▸ **Exercise goal**:
Shown below is a listing with pictures; reproduce exactly, and only, the lines between the ones containing "V8I/Y11W involves two" and "R47F, overlaid on", inclusive, leaving the pictures out.

== Segment start ==

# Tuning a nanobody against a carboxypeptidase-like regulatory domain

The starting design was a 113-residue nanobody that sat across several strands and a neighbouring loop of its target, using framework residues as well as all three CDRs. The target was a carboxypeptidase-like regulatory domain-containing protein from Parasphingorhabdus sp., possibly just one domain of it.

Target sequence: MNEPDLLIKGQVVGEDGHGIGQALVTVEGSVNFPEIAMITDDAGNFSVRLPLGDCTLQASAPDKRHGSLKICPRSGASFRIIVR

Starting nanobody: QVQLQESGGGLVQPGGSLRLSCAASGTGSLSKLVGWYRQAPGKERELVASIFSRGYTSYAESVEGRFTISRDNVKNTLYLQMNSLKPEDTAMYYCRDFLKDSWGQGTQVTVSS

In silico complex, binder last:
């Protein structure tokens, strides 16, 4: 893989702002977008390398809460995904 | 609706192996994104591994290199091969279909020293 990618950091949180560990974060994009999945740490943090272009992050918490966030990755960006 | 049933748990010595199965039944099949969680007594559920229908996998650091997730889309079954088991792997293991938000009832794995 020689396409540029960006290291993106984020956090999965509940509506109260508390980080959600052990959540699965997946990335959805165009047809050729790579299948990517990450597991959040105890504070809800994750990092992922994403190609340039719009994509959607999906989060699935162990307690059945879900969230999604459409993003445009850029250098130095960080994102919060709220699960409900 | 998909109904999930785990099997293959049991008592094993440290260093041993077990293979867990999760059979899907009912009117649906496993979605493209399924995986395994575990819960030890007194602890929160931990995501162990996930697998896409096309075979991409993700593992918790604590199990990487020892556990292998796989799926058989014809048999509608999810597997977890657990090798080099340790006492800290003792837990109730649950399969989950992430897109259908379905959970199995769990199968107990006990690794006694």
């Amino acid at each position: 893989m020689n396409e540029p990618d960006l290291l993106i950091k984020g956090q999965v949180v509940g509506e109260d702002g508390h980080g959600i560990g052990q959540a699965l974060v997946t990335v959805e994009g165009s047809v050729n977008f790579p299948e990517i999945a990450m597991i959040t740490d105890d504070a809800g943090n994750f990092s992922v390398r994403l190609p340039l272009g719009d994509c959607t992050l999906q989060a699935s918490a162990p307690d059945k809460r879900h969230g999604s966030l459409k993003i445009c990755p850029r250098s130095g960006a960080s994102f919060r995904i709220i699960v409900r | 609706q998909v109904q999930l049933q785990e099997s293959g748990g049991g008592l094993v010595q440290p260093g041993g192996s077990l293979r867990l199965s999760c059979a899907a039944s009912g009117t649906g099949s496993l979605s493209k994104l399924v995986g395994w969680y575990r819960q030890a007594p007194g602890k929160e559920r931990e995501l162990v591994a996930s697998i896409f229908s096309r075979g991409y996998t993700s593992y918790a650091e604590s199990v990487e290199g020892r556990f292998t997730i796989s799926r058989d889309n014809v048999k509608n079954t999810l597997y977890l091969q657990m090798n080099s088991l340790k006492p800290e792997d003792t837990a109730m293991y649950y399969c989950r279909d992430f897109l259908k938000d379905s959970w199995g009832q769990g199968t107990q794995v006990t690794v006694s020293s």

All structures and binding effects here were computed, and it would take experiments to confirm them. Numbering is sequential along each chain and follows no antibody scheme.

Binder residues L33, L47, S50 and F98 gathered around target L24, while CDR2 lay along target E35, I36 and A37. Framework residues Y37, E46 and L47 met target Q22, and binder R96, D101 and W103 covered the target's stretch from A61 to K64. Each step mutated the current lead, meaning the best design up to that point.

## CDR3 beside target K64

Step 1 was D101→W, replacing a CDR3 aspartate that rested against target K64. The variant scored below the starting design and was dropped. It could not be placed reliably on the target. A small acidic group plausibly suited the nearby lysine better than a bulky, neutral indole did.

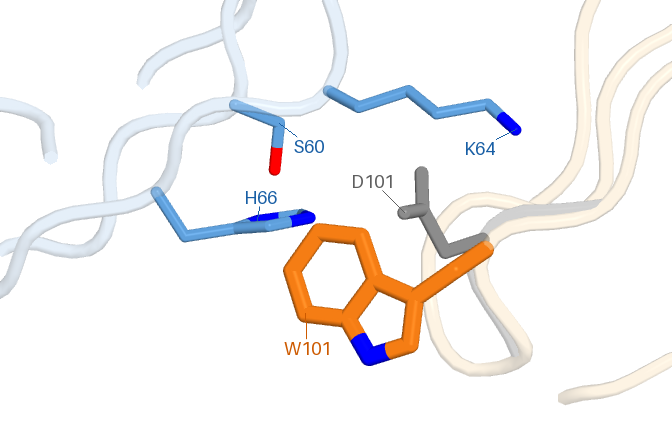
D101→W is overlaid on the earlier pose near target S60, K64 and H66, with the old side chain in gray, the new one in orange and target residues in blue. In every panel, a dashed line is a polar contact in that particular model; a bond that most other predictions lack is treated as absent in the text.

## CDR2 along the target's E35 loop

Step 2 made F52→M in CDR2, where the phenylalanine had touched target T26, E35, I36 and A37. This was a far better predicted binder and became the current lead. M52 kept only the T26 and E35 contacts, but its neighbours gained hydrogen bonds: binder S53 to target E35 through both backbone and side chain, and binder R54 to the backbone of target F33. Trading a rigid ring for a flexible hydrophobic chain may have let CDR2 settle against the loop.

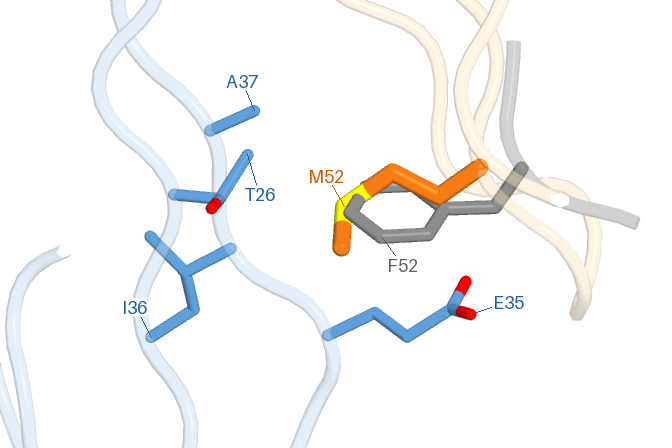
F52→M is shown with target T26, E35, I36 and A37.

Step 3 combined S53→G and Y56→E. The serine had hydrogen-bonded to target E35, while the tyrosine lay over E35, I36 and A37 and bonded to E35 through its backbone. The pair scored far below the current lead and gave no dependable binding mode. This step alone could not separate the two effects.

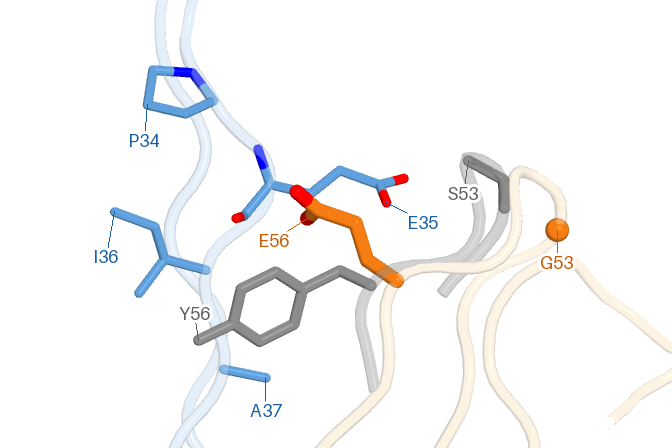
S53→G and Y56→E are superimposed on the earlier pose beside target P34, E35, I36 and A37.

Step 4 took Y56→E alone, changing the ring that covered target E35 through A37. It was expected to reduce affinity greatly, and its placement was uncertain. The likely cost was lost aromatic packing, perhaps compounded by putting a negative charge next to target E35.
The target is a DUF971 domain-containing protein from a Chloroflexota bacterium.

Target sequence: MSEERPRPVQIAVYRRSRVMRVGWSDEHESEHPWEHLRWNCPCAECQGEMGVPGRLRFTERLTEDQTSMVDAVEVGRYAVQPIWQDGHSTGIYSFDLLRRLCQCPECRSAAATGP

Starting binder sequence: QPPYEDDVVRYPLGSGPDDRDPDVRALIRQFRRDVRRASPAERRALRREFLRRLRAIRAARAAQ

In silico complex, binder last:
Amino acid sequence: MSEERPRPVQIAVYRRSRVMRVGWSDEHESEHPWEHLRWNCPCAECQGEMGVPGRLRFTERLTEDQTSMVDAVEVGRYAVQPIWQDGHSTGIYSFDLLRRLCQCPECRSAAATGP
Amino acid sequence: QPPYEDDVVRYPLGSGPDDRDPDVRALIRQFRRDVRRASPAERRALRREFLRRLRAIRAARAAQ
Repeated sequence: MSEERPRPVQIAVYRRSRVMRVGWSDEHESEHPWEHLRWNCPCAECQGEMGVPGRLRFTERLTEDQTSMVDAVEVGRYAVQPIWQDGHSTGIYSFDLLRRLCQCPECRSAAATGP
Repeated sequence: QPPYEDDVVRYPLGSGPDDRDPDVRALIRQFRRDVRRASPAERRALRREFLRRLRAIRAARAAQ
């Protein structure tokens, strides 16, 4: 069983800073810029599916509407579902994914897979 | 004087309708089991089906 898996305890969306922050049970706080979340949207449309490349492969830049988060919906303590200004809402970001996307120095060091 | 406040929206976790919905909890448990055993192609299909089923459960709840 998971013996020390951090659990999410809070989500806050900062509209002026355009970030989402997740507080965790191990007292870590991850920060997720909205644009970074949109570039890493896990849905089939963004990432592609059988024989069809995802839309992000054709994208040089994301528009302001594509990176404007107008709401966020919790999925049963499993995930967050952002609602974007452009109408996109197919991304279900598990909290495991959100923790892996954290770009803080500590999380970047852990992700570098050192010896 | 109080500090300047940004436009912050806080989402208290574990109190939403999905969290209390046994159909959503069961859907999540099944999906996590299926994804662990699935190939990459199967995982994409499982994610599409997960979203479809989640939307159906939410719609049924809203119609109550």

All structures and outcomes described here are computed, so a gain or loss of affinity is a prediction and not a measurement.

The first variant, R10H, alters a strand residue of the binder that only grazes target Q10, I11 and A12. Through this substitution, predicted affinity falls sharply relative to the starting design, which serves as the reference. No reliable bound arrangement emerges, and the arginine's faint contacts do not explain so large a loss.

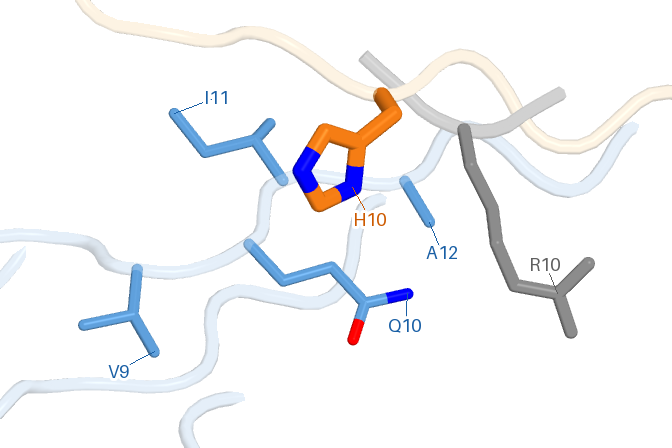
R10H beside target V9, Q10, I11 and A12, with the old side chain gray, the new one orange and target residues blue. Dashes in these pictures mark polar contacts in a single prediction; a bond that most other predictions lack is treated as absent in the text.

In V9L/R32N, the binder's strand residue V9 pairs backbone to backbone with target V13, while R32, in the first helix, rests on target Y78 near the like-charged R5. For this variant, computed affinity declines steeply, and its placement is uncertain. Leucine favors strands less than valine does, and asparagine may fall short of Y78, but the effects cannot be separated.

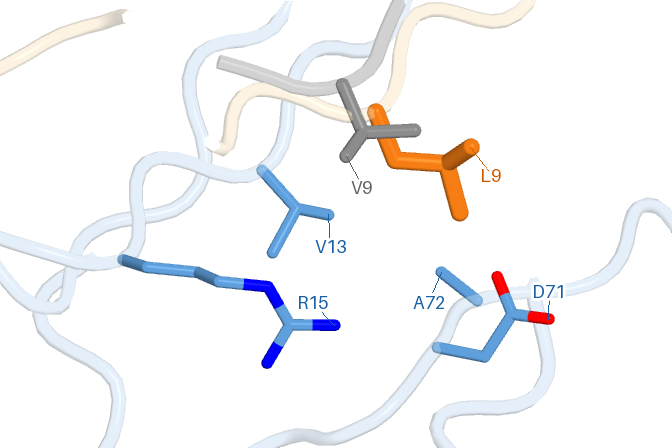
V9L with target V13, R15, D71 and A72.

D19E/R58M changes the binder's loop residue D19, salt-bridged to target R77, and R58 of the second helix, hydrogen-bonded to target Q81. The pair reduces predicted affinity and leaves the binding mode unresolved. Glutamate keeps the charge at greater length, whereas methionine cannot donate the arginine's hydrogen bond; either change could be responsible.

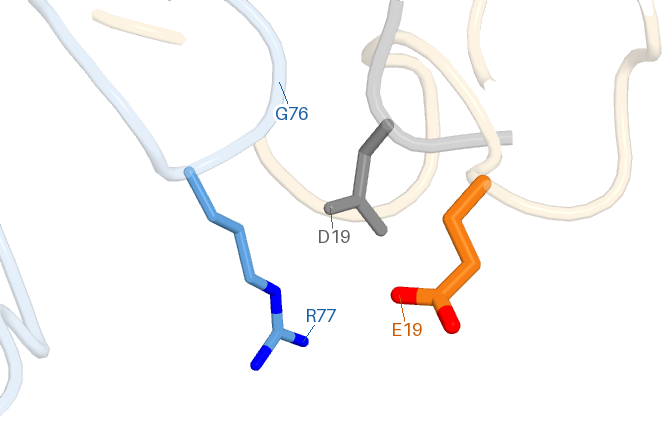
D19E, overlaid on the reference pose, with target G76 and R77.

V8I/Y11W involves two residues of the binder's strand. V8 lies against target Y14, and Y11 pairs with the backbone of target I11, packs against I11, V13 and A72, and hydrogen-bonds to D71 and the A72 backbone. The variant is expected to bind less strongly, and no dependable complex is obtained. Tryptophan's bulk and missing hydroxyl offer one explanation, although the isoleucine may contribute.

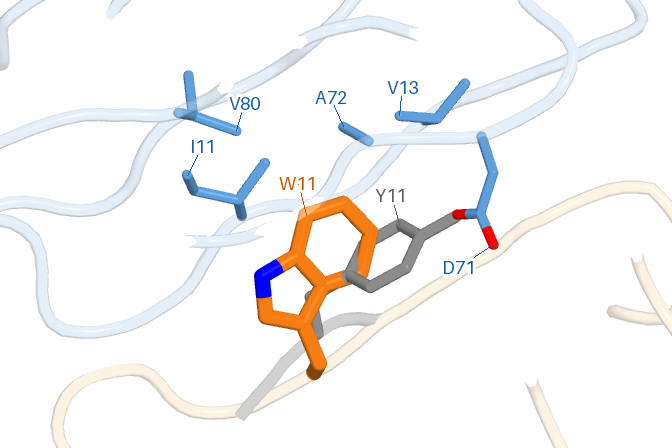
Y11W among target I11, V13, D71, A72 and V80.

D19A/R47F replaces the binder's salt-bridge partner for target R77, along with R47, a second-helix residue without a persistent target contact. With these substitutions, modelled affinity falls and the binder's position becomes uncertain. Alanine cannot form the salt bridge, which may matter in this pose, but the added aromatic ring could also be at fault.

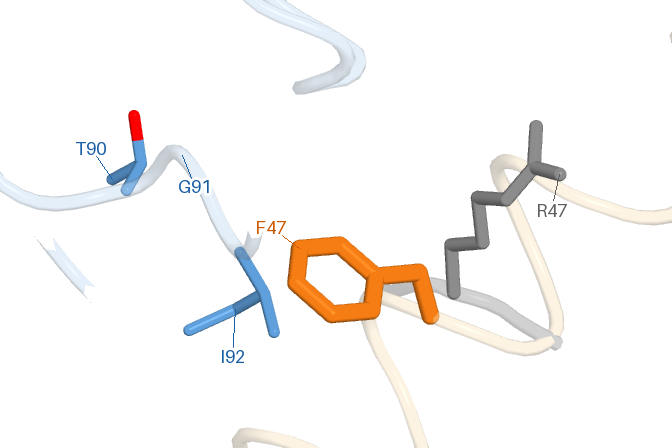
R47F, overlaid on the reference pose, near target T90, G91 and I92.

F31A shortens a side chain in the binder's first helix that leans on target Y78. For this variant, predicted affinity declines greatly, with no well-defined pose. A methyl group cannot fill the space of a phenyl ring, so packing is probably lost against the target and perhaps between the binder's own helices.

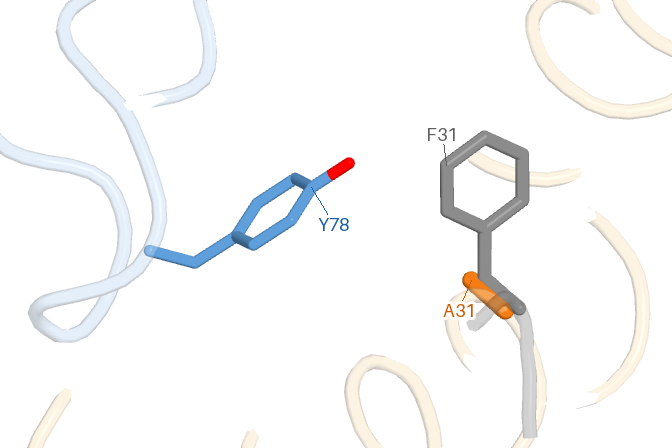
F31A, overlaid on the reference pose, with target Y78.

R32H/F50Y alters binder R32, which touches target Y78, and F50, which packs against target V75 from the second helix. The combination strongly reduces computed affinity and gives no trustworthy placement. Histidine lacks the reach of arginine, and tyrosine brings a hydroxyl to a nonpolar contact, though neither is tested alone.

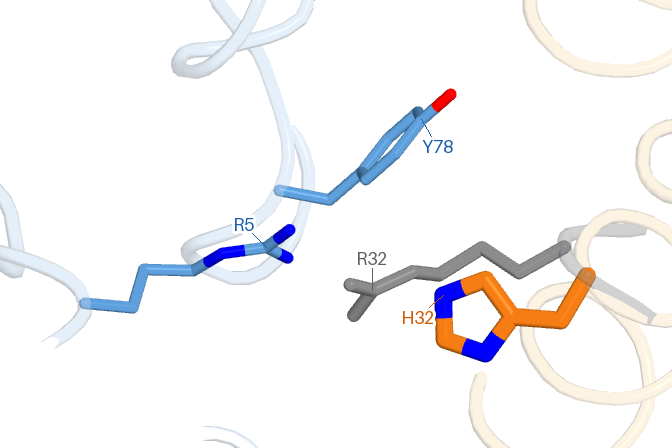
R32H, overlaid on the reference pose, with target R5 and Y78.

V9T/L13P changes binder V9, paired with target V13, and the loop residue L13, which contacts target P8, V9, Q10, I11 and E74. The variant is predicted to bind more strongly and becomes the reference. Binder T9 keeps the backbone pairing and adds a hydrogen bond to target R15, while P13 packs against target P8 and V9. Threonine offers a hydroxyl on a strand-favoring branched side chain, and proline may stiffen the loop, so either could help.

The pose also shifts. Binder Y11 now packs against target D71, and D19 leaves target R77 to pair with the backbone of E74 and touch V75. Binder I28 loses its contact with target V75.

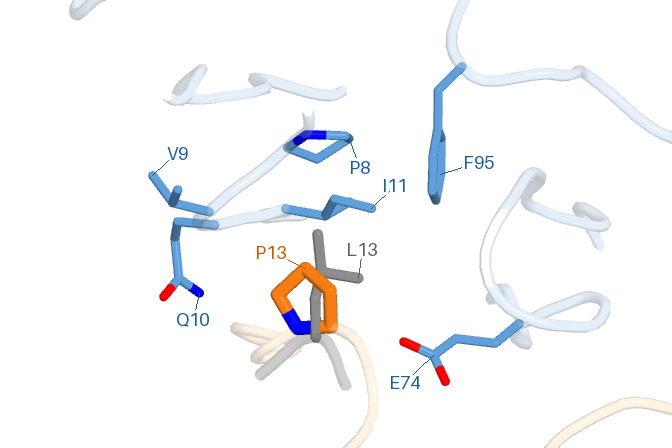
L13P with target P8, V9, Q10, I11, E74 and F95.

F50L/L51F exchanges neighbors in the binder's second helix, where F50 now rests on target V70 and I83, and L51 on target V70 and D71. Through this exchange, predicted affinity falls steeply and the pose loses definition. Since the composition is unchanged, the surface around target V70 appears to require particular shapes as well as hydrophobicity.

== Segment end ==

▸ **Expected answer**:
V8I/Y11W involves two residues of the binder's strand. V8 lies against target Y14, and Y11 pairs with the backbone of target I11, packs against I11, V13 and A72, and hydrogen-bonds to D71 and the A72 backbone. The variant is expected to bind less strongly, and no dependable complex is obtained. Tryptophan's bulk and missing hydroxyl offer one explanation, although the isoleucine may contribute.

Y11W among target I11, V13, D71, A72 and V80.

D19A/R47F replaces the binder's salt-bridge partner for target R77, along with R47, a second-helix residue without a persistent target contact. With these substitutions, modelled affinity falls and the binder's position becomes uncertain. Alanine cannot form the salt bridge, which may matter in this pose, but the added aromatic ring could also be at fault.

R47F, overlaid on the reference pose, near target T90, G91 and I92.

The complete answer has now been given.